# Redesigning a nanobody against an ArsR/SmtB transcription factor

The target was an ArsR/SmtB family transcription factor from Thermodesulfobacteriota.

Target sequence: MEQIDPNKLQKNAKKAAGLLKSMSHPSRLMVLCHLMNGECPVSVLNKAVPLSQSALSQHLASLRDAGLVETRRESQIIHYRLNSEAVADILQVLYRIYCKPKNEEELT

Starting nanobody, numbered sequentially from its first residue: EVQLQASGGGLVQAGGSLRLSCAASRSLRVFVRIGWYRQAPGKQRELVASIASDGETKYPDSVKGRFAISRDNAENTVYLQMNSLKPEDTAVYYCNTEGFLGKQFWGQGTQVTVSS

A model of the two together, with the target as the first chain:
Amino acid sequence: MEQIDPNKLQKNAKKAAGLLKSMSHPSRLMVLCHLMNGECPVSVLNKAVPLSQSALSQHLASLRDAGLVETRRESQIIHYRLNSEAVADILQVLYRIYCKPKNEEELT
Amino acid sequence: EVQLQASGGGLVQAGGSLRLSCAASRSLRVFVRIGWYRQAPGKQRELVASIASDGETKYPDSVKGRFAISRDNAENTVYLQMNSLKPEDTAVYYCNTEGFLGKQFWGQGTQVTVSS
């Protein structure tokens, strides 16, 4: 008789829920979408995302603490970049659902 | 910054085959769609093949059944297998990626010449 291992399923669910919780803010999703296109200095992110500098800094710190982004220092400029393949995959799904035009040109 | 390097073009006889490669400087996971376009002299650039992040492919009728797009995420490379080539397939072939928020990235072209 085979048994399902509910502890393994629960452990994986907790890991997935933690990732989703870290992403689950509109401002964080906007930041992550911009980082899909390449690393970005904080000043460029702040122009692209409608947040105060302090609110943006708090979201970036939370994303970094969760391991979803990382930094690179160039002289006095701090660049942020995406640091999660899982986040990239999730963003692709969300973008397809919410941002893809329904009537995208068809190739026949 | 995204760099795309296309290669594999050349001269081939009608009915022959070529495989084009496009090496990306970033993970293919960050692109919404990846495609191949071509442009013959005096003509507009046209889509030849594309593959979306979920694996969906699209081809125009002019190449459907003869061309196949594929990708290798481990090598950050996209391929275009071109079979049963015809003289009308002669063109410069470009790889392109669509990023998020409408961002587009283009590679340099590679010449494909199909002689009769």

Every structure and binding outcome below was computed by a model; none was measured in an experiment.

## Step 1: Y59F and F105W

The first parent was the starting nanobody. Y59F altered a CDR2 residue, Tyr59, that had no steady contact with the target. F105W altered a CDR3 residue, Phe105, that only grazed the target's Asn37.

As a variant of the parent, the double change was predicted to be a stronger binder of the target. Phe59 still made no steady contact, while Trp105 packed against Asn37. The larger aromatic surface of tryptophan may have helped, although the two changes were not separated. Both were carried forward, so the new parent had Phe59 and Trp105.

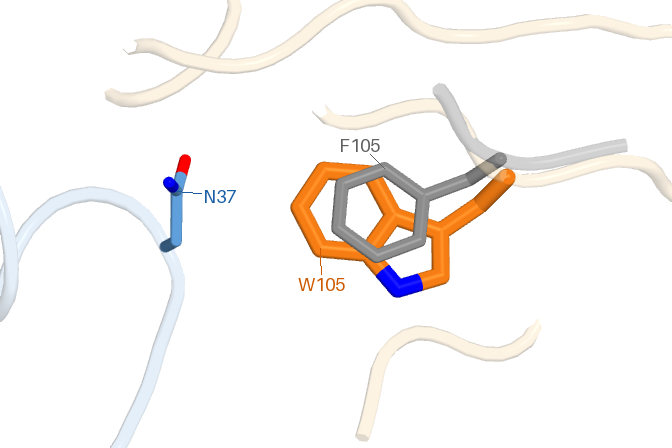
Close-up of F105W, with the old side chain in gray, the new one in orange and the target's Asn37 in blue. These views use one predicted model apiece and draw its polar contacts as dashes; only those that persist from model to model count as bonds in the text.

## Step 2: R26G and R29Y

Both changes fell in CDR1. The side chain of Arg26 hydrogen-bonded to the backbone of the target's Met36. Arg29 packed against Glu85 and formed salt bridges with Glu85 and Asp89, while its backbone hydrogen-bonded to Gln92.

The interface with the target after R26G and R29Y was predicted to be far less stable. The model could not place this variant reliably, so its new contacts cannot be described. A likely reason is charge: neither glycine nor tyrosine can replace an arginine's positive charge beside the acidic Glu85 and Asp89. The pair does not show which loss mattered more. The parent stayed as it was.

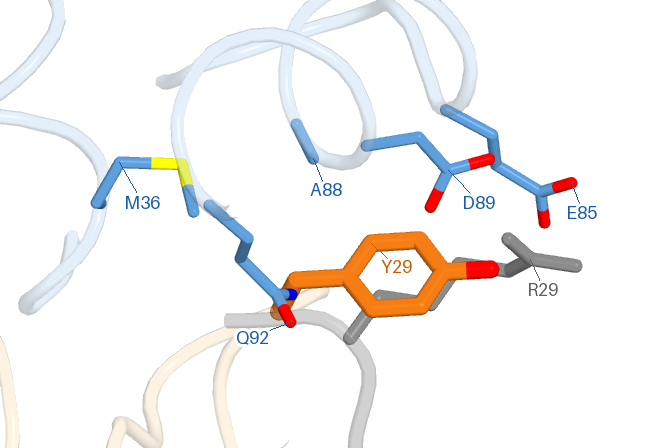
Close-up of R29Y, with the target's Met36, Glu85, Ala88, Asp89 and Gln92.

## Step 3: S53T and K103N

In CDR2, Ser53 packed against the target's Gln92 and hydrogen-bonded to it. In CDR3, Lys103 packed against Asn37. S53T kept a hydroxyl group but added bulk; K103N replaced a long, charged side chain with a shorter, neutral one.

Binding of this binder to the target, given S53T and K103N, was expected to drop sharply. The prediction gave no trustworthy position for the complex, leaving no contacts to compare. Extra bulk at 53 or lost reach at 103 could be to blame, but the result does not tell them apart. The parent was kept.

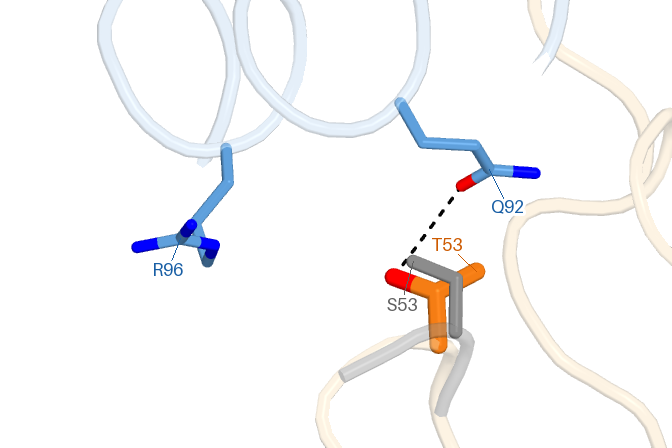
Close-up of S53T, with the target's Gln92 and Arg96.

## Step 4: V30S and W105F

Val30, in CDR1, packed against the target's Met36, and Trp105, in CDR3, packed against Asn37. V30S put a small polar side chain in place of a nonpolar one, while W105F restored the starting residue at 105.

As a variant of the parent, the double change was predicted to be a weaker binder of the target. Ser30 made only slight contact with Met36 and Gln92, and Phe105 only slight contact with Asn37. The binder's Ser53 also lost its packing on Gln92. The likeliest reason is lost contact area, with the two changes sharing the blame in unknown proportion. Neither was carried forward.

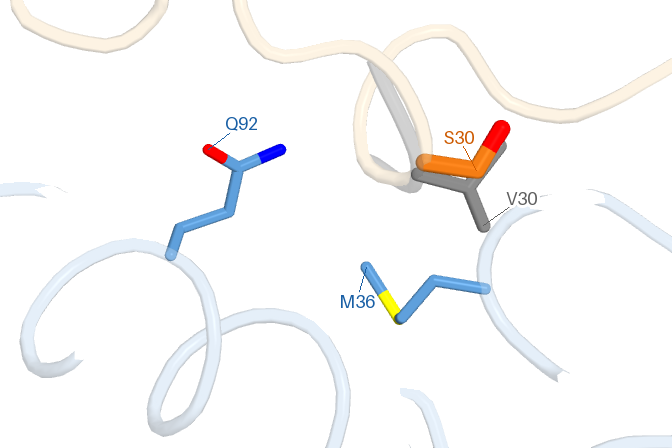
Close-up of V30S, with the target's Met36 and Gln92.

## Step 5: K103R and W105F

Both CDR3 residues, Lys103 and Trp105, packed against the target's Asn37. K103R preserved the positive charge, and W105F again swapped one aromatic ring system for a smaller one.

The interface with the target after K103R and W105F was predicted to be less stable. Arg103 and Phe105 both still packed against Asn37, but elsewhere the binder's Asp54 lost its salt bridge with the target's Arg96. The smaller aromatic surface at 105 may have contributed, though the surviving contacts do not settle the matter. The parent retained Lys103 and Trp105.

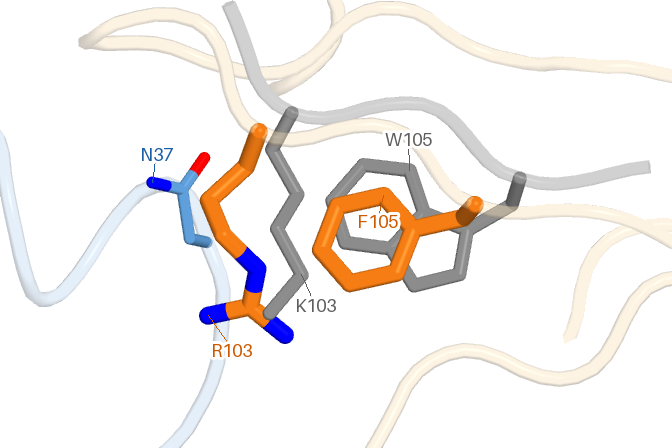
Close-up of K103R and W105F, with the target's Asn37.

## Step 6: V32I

[WORK TO COMPLETE]:
Give back exactly, and solely, the section of the data above bounded by the line containing "Binding of this" and the line containing "Val30, in CDR1, packed", both bounding lines included and pictures omitted.

[SOLUTION TO THE EXERCISE]:
Binding of this binder to the target, given S53T and K103N, was expected to drop sharply. The prediction gave no trustworthy position for the complex, leaving no contacts to compare. Extra bulk at 53 or lost reach at 103 could be to blame, but the result does not tell them apart. The parent was kept.

Close-up of S53T, with the target's Gln92 and Arg96.

## Step 4: V30S and W105F

Val30, in CDR1, packed against the target's Met36, and Trp105, in CDR3, packed against Asn37. V30S put a small polar side chain in place of a nonpolar one, while W105F restored the starting residue at 105.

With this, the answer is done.